Data records:
************

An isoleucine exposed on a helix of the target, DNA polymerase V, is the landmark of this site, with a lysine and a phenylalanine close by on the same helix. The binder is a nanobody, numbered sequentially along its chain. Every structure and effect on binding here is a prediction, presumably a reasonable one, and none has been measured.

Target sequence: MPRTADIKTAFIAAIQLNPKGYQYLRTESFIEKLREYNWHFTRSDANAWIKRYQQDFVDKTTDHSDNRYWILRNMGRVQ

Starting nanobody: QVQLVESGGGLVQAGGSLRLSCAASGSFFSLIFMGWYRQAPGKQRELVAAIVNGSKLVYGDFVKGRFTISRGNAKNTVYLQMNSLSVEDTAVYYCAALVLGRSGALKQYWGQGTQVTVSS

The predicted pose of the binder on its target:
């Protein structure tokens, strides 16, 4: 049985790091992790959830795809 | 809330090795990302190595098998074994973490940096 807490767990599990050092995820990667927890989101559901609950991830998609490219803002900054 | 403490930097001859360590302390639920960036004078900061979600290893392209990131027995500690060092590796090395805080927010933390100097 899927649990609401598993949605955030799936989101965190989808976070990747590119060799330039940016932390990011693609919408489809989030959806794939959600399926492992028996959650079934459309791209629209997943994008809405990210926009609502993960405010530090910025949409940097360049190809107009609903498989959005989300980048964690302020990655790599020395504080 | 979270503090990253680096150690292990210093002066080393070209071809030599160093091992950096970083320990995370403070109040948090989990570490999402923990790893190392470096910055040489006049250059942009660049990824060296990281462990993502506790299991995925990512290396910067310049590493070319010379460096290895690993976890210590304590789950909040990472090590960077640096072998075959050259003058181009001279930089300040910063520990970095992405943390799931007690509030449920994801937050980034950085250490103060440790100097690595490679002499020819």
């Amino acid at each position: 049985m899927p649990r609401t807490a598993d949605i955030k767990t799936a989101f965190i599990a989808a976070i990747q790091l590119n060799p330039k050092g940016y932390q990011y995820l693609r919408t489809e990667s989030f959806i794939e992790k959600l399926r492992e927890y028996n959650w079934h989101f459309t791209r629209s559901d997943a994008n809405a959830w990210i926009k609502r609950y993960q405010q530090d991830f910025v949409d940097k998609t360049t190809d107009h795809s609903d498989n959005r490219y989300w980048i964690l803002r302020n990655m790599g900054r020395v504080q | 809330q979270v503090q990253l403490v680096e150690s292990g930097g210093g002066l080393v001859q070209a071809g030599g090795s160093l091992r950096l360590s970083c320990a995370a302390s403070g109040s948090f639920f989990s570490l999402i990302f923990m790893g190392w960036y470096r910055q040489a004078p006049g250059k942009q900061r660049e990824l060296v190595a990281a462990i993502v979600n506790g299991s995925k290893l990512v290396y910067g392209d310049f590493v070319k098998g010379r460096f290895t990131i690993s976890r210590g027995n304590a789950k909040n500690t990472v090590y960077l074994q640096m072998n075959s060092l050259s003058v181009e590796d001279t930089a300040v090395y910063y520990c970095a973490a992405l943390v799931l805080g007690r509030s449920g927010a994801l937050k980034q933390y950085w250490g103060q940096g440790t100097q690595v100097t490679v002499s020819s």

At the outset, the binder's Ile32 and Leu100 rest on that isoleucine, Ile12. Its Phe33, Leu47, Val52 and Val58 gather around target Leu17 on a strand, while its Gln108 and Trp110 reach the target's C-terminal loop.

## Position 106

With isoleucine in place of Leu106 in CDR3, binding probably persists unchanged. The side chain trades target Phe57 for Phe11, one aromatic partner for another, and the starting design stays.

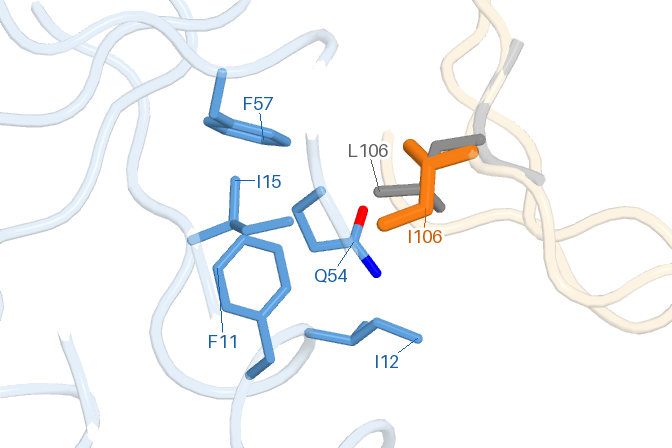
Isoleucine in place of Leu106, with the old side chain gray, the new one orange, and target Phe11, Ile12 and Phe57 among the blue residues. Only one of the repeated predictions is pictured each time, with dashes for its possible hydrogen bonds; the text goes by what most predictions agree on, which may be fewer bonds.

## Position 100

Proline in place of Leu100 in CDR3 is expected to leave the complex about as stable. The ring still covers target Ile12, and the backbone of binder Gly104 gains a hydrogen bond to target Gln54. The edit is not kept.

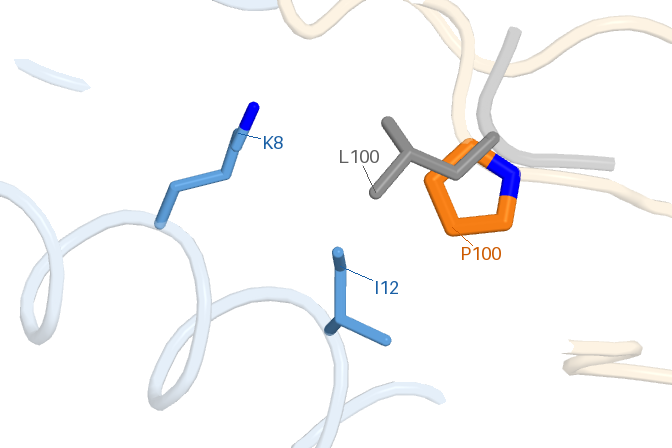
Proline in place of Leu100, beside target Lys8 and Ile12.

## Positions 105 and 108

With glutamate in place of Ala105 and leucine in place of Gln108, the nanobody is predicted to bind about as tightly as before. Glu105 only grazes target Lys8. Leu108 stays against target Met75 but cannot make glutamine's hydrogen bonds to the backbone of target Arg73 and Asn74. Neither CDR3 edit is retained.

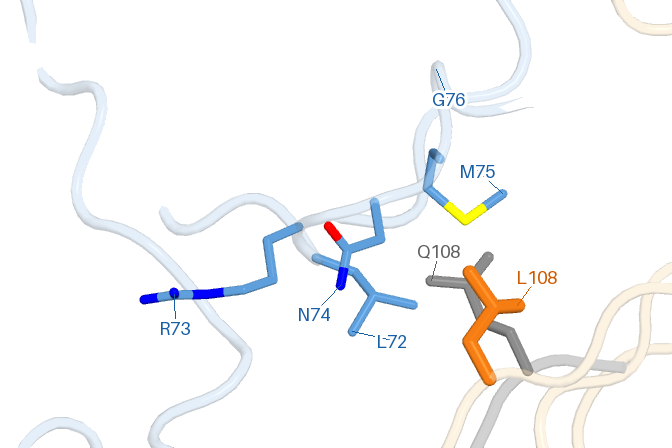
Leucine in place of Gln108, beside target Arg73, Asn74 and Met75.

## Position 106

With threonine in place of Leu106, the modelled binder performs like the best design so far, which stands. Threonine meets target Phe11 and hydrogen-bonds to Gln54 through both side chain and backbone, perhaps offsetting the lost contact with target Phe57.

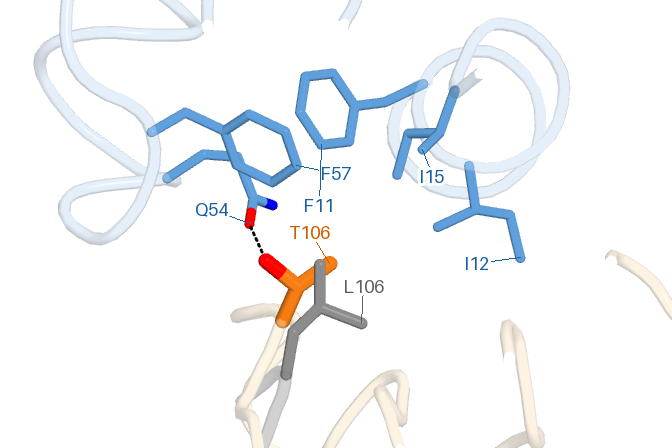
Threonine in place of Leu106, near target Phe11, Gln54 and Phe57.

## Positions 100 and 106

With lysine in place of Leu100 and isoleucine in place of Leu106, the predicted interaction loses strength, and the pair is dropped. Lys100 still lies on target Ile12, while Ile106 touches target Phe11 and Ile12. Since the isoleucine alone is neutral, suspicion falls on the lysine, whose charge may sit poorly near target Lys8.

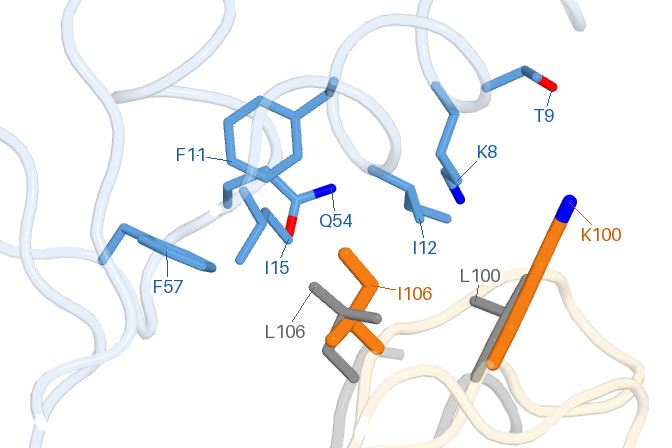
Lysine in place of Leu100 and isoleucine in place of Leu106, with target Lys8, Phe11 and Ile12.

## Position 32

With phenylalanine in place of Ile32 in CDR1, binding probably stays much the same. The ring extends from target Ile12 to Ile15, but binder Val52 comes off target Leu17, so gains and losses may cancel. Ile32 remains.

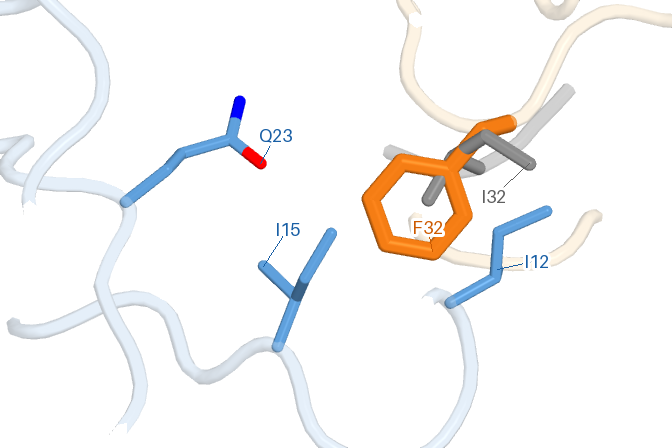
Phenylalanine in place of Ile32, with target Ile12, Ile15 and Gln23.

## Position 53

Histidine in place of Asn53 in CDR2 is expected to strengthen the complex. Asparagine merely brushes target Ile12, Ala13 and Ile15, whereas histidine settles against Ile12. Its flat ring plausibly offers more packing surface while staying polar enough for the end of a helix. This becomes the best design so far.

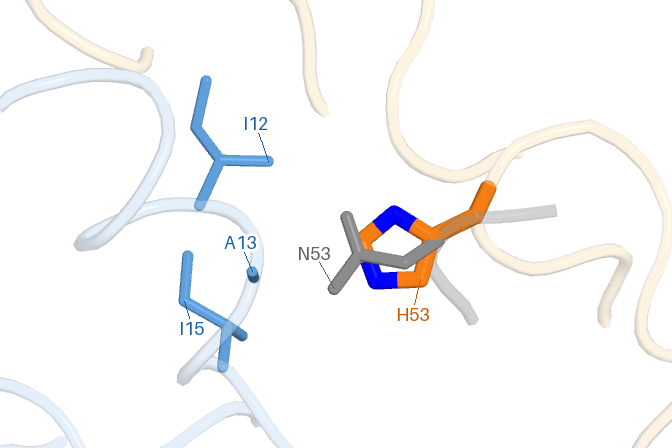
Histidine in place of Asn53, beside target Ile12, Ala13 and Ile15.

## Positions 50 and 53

************

- TASK GOAL:
Without any pictures, please write out the lines from the one containing "## Position 32" through the final line of the data, exactly and inclusive of both ends.

- SOLUTION TO THE EXERCISE:
## Position 32

With phenylalanine in place of Ile32 in CDR1, binding probably stays much the same. The ring extends from target Ile12 to Ile15, but binder Val52 comes off target Leu17, so gains and losses may cancel. Ile32 remains.

Phenylalanine in place of Ile32, with target Ile12, Ile15 and Gln23.

## Position 53

Histidine in place of Asn53 in CDR2 is expected to strengthen the complex. Asparagine merely brushes target Ile12, Ala13 and Ile15, whereas histidine settles against Ile12. Its flat ring plausibly offers more packing surface while staying polar enough for the end of a helix. This becomes the best design so far.

Histidine in place of Asn53, beside target Ile12, Ala13 and Ile15.

## Positions 50 and 53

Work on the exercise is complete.